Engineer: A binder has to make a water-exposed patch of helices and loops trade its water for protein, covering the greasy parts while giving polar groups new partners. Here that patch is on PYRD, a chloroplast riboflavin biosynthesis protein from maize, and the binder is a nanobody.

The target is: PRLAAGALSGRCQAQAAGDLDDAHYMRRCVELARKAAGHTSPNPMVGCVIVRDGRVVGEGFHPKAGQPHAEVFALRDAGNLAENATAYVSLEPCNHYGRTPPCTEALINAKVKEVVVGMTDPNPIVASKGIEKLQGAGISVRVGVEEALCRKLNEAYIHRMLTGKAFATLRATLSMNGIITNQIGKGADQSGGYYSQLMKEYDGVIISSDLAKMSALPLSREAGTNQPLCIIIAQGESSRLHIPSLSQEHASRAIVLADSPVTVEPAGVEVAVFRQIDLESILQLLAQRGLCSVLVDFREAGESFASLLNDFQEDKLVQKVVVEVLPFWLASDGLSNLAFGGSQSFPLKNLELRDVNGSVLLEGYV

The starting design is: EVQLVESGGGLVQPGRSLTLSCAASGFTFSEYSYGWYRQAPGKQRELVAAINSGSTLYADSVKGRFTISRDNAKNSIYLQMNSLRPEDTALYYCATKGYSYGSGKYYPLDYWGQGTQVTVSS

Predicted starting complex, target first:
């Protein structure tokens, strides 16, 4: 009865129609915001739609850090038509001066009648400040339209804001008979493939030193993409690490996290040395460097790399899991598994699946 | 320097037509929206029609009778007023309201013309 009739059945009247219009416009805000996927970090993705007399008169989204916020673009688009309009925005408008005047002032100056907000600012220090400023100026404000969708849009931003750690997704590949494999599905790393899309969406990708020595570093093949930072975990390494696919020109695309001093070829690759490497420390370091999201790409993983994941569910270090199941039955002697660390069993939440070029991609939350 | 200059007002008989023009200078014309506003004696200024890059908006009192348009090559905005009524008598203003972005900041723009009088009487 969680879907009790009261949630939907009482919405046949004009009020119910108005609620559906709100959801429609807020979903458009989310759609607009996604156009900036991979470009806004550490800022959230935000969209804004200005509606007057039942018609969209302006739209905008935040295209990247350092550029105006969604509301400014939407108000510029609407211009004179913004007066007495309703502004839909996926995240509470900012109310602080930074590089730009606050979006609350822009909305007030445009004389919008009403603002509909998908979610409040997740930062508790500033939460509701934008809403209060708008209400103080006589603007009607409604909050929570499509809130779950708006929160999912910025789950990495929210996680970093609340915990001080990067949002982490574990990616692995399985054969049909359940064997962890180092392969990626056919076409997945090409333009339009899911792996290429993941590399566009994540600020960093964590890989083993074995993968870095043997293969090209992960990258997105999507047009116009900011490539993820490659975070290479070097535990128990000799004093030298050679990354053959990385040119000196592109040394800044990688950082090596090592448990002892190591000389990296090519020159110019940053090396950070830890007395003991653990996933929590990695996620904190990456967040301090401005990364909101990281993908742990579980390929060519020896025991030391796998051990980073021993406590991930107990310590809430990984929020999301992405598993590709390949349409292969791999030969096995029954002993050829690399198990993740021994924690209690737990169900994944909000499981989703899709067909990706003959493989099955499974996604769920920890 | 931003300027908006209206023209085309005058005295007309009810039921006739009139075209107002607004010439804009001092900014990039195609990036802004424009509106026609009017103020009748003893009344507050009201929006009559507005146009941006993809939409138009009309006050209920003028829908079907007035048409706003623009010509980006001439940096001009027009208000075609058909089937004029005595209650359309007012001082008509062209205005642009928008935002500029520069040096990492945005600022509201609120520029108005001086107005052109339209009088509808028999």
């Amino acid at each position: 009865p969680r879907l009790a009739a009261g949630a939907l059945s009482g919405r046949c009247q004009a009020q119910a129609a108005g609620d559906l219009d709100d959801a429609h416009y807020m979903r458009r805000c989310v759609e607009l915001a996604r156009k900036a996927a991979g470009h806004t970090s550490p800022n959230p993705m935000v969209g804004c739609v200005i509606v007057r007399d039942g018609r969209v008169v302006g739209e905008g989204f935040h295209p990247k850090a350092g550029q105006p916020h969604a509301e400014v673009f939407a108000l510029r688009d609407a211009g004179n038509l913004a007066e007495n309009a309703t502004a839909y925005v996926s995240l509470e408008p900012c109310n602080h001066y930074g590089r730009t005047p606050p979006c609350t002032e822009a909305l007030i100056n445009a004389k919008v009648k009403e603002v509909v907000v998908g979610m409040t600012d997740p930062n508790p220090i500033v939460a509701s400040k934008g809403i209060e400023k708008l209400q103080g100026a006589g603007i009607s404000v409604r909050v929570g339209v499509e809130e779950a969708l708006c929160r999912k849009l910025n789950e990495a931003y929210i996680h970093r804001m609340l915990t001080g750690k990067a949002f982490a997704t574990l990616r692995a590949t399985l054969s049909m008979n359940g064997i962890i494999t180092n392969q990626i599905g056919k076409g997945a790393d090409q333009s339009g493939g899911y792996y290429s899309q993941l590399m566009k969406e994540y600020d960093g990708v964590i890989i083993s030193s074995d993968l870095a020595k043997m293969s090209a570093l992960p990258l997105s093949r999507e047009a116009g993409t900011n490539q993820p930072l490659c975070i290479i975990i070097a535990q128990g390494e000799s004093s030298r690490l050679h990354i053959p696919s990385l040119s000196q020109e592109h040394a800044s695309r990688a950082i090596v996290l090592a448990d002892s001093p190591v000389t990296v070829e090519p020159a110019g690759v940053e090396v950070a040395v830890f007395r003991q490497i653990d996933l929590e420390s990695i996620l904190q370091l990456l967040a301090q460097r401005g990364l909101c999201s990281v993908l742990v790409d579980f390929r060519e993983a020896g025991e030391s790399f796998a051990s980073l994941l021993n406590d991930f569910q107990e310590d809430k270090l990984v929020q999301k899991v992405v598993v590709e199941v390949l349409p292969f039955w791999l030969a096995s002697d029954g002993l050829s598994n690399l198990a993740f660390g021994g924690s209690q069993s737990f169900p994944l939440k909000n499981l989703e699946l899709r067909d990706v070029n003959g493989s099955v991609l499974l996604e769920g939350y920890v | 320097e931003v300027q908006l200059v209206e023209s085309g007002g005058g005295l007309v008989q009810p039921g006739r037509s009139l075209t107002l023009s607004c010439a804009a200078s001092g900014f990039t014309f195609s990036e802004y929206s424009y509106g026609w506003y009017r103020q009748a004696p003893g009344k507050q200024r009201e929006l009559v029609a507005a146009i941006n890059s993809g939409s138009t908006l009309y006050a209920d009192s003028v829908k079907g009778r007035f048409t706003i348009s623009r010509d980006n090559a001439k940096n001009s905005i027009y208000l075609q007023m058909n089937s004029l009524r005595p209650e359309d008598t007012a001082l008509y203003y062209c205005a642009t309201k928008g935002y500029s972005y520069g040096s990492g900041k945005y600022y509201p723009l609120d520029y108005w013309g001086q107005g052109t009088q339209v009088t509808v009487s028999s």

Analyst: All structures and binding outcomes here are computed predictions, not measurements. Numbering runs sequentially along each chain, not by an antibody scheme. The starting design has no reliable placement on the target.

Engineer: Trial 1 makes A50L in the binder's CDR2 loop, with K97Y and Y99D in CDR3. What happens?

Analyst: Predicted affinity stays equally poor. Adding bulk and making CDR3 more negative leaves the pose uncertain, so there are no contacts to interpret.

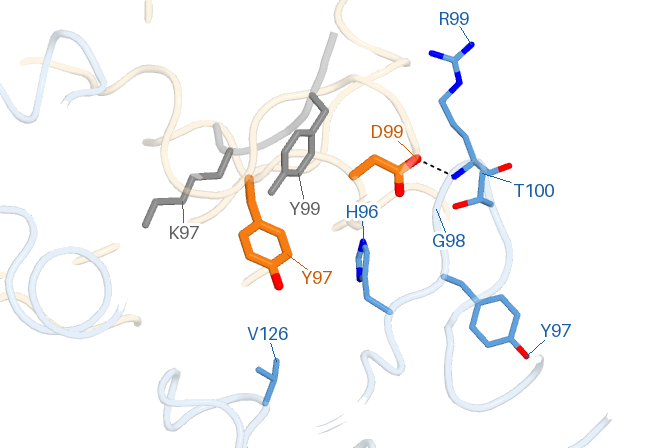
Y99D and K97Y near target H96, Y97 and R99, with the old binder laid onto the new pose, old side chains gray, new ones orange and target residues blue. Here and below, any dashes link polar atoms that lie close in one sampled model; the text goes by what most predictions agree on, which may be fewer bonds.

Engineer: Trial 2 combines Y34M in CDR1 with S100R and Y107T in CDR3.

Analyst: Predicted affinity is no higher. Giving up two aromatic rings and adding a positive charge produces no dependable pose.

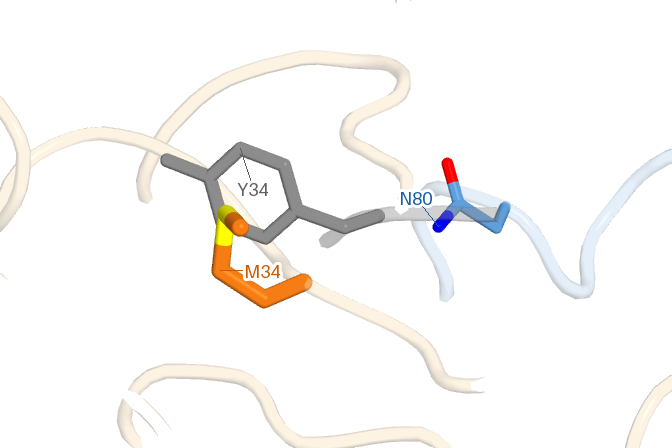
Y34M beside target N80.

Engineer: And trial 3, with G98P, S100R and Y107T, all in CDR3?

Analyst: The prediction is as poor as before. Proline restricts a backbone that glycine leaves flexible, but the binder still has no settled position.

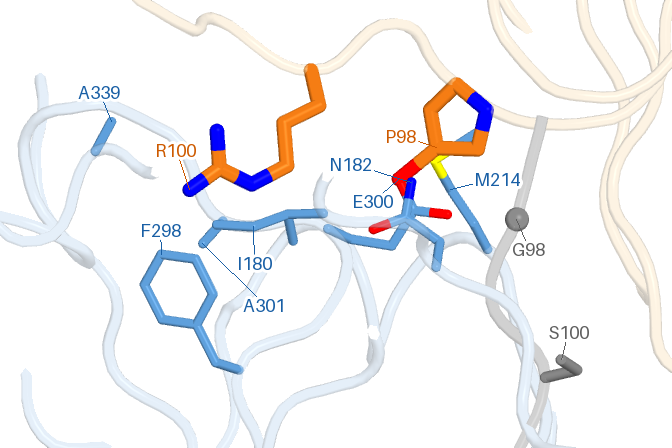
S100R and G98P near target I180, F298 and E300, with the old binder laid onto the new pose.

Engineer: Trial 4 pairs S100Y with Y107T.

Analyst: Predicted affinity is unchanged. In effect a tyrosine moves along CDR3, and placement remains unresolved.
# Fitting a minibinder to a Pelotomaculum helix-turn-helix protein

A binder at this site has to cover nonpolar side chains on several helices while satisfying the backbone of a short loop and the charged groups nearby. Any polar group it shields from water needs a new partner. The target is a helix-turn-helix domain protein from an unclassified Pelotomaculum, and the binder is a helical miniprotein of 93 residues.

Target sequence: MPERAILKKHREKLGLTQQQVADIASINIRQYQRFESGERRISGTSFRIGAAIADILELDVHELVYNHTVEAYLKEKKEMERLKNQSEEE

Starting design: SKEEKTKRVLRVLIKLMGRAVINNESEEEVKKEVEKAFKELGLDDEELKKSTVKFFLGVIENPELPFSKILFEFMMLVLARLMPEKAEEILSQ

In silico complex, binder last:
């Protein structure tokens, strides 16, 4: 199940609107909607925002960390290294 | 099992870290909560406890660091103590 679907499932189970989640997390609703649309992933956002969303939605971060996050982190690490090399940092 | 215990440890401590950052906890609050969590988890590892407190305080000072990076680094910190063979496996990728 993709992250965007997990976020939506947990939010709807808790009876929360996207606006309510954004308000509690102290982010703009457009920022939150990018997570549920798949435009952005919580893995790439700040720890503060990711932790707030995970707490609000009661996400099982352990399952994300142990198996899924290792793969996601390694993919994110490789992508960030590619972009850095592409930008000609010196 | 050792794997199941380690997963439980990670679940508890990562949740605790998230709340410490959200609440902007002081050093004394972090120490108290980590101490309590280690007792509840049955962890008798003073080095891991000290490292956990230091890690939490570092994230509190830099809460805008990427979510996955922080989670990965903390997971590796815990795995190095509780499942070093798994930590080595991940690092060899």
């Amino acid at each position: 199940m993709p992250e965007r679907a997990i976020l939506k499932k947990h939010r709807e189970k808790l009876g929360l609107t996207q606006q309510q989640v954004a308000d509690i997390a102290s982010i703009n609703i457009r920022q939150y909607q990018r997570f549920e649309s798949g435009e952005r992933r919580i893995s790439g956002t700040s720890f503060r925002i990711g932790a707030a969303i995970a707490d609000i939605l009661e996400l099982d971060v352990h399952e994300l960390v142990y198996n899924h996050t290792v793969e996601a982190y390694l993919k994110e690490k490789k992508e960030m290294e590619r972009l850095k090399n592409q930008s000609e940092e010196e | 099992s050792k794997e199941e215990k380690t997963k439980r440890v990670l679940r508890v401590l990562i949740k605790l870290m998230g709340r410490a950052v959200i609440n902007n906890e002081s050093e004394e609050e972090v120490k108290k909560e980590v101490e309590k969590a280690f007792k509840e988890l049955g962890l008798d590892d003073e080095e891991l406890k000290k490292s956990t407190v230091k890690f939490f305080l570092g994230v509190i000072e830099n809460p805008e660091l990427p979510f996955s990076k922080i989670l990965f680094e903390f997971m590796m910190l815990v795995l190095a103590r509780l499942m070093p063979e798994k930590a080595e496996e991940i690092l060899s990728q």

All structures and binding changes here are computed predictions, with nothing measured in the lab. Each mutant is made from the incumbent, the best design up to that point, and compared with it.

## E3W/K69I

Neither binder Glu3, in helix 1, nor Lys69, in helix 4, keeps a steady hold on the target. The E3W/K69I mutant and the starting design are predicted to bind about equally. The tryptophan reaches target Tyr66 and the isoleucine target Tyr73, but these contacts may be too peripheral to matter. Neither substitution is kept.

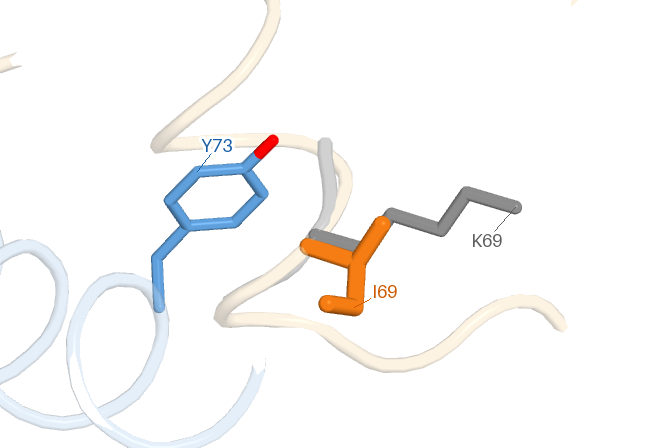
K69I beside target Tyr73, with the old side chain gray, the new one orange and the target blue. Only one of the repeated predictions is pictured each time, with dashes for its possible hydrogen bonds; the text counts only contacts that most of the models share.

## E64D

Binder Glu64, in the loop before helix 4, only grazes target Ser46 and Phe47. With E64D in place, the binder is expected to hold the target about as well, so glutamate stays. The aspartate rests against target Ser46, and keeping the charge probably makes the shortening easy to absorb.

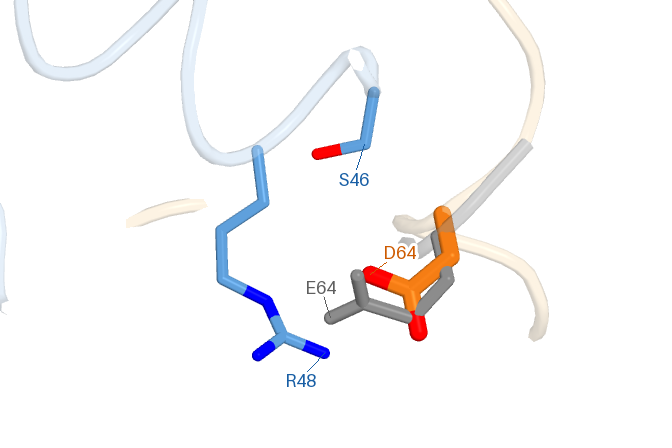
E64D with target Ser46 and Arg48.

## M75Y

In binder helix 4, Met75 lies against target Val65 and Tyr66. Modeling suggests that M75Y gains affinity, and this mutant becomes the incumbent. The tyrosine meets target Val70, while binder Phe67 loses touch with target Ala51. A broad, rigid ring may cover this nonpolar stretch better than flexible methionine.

Your goal: Reproduce the records above exactly, from the first line to the line that holds "Predicted starting complex, target", inclusive, and omit everything after it.

Final answer:
Engineer: A binder has to make a water-exposed patch of helices and loops trade its water for protein, covering the greasy parts while giving polar groups new partners. Here that patch is on PYRD, a chloroplast riboflavin biosynthesis protein from maize, and the binder is a nanobody.

The target is: PRLAAGALSGRCQAQAAGDLDDAHYMRRCVELARKAAGHTSPNPMVGCVIVRDGRVVGEGFHPKAGQPHAEVFALRDAGNLAENATAYVSLEPCNHYGRTPPCTEALINAKVKEVVVGMTDPNPIVASKGIEKLQGAGISVRVGVEEALCRKLNEAYIHRMLTGKAFATLRATLSMNGIITNQIGKGADQSGGYYSQLMKEYDGVIISSDLAKMSALPLSREAGTNQPLCIIIAQGESSRLHIPSLSQEHASRAIVLADSPVTVEPAGVEVAVFRQIDLESILQLLAQRGLCSVLVDFREAGESFASLLNDFQEDKLVQKVVVEVLPFWLASDGLSNLAFGGSQSFPLKNLELRDVNGSVLLEGYV

The starting design is: EVQLVESGGGLVQPGRSLTLSCAASGFTFSEYSYGWYRQAPGKQRELVAAINSGSTLYADSVKGRFTISRDNAKNSIYLQMNSLRPEDTALYYCATKGYSYGSGKYYPLDYWGQGTQVTVSS

Predicted starting complex, target first:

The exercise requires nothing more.